__Task objective__:
Go to the line below containing "The model suggests" and print exactly from there through the line containing "K18R is shown beside target Gln47 and Glu49.", both included. Print nothing else.

____ Study material

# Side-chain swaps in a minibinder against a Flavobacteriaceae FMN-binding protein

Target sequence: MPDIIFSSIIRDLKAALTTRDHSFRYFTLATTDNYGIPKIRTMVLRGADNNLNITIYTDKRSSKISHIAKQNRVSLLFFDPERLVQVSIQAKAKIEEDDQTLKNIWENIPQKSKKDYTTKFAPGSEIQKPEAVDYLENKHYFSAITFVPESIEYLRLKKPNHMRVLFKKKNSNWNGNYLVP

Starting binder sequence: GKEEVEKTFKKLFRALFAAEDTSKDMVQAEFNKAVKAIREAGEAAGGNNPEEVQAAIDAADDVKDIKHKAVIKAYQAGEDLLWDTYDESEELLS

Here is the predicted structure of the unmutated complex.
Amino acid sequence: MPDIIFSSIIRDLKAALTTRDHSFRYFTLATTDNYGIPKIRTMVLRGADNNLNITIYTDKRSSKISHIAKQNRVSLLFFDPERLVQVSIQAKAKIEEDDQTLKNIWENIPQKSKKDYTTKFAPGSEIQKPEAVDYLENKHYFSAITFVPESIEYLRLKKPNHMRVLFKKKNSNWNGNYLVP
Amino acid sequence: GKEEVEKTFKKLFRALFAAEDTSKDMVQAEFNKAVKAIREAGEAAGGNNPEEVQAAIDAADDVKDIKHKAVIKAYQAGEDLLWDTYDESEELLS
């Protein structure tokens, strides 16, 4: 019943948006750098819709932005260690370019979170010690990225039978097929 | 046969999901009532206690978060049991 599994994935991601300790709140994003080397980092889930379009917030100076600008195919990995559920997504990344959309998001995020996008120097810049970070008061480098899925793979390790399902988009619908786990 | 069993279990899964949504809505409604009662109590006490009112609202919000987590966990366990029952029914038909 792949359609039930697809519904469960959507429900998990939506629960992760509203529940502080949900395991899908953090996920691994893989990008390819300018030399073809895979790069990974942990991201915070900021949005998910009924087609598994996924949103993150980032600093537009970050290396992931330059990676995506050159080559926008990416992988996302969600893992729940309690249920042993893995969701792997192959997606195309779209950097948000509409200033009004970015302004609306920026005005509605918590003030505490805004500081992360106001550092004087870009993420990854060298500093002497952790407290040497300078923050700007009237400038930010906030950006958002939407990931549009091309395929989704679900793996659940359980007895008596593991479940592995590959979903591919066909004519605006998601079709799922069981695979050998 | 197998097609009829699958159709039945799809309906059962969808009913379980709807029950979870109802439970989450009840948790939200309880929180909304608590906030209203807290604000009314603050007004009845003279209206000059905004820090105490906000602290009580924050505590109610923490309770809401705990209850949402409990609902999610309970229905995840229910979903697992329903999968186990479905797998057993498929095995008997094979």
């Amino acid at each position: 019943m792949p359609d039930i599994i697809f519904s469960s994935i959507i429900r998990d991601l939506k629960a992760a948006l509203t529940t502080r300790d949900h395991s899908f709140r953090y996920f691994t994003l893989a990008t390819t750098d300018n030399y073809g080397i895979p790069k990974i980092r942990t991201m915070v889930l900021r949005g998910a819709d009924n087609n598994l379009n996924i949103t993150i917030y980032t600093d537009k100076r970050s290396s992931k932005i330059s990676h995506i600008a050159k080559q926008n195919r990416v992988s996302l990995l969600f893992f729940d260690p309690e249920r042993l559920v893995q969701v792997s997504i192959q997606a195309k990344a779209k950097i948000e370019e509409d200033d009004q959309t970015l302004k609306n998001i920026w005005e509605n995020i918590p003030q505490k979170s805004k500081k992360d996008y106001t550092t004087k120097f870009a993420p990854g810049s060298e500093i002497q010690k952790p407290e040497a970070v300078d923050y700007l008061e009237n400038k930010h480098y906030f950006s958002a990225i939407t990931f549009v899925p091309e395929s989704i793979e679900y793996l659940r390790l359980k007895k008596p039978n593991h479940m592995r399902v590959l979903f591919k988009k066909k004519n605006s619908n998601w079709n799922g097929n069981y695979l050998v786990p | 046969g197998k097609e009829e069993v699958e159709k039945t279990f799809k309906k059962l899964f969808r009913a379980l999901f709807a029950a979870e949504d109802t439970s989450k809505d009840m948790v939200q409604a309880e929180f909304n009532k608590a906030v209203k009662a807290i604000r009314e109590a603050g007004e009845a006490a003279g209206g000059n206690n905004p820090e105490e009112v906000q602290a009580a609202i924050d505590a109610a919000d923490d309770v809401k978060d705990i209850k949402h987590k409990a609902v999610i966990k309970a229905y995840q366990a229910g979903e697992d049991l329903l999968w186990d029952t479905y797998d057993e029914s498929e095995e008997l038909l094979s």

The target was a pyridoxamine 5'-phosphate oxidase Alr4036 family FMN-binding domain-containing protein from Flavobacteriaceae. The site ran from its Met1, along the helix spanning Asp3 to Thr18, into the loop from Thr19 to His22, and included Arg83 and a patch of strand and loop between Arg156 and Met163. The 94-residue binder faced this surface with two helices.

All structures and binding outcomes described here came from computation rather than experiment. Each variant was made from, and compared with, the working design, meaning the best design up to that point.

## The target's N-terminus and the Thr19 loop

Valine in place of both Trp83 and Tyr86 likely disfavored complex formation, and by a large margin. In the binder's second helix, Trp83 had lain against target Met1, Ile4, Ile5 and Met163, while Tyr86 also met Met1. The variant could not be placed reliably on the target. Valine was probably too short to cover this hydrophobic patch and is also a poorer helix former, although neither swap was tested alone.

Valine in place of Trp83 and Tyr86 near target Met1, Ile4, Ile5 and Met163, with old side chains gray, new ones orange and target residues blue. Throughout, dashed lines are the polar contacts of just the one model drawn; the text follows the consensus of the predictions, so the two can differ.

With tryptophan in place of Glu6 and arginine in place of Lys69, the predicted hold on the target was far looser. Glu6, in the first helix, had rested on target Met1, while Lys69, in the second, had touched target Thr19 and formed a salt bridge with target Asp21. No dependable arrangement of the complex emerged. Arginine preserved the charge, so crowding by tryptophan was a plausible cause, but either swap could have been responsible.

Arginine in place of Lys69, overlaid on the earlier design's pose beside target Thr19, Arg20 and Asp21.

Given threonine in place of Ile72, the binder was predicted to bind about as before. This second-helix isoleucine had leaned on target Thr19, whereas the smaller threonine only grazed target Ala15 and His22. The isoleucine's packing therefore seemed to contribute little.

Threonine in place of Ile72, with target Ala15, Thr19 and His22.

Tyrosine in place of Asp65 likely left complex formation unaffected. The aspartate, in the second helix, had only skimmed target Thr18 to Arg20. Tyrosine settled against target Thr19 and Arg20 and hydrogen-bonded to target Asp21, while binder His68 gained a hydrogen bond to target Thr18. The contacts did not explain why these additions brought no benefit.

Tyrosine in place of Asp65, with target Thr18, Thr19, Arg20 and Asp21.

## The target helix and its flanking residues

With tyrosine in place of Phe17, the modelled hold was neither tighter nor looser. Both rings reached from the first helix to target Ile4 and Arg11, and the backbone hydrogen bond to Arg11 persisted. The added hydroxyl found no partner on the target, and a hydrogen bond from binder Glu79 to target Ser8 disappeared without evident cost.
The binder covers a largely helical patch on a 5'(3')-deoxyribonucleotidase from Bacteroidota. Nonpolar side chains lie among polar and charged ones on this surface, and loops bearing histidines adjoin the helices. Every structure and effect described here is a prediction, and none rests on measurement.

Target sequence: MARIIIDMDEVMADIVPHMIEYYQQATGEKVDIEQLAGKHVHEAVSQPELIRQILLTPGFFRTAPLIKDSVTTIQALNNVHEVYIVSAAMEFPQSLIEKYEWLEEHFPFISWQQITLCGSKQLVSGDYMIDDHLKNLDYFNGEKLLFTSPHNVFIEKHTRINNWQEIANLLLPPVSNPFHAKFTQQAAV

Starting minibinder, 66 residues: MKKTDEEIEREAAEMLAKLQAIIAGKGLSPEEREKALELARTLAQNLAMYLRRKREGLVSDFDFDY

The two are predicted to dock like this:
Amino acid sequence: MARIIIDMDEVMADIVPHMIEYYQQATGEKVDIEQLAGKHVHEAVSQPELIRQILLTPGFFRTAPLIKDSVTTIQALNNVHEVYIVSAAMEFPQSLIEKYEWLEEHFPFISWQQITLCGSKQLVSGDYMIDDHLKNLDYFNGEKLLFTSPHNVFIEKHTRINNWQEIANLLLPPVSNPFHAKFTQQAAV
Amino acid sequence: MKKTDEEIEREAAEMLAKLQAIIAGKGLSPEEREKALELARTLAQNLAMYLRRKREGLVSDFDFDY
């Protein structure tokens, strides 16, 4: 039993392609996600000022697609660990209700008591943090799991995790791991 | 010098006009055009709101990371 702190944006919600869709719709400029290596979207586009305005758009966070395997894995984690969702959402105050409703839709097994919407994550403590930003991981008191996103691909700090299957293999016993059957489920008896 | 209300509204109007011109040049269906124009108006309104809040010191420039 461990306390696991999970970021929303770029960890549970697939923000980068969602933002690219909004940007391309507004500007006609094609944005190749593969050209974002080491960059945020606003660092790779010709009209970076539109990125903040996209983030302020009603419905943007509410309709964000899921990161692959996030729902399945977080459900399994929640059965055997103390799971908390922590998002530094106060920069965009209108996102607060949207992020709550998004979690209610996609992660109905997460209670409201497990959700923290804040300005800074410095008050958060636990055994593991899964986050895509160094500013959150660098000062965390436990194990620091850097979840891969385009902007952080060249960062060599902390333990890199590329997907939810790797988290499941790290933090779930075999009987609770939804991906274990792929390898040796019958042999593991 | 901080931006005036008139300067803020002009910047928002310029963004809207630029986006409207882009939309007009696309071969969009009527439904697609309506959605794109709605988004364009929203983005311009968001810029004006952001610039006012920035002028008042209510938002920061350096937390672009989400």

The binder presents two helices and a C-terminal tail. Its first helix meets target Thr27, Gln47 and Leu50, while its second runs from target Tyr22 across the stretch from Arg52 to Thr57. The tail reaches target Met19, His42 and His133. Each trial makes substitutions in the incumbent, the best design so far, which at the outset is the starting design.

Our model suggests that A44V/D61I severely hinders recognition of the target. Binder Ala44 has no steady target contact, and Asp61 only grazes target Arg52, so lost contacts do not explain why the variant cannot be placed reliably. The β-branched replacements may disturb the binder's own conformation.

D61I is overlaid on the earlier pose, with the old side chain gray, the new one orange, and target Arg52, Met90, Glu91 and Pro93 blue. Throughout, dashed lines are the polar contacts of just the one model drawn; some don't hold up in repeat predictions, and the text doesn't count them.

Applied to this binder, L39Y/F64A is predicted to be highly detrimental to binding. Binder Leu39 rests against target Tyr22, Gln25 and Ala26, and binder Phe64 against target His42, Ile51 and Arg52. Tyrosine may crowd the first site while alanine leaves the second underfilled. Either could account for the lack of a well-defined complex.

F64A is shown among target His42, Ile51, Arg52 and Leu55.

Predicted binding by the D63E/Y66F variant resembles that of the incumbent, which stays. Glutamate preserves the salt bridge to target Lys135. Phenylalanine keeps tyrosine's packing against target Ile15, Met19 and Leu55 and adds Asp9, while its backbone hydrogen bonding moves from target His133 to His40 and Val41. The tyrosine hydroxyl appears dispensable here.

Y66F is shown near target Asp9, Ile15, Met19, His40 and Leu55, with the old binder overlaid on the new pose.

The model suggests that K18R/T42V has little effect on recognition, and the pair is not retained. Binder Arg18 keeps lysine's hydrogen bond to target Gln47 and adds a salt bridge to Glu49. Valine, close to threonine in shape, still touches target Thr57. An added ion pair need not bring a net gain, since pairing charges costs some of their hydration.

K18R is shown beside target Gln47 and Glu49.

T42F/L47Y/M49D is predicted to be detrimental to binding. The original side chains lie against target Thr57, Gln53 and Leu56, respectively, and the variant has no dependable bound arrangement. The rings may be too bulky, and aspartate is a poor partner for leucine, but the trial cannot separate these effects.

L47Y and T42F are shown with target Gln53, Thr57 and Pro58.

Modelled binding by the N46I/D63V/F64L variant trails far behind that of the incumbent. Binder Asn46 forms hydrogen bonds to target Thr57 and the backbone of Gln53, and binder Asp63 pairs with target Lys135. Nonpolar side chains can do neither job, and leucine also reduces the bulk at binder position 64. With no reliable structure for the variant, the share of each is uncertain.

________

__Exercise result__:
The model suggests that K18R/T42V has little effect on recognition, and the pair is not retained. Binder Arg18 keeps lysine's hydrogen bond to target Gln47 and adds a salt bridge to Glu49. Valine, close to threonine in shape, still touches target Thr57. An added ion pair need not bring a net gain, since pairing charges costs some of their hydration.

K18R is shown beside target Gln47 and Glu49.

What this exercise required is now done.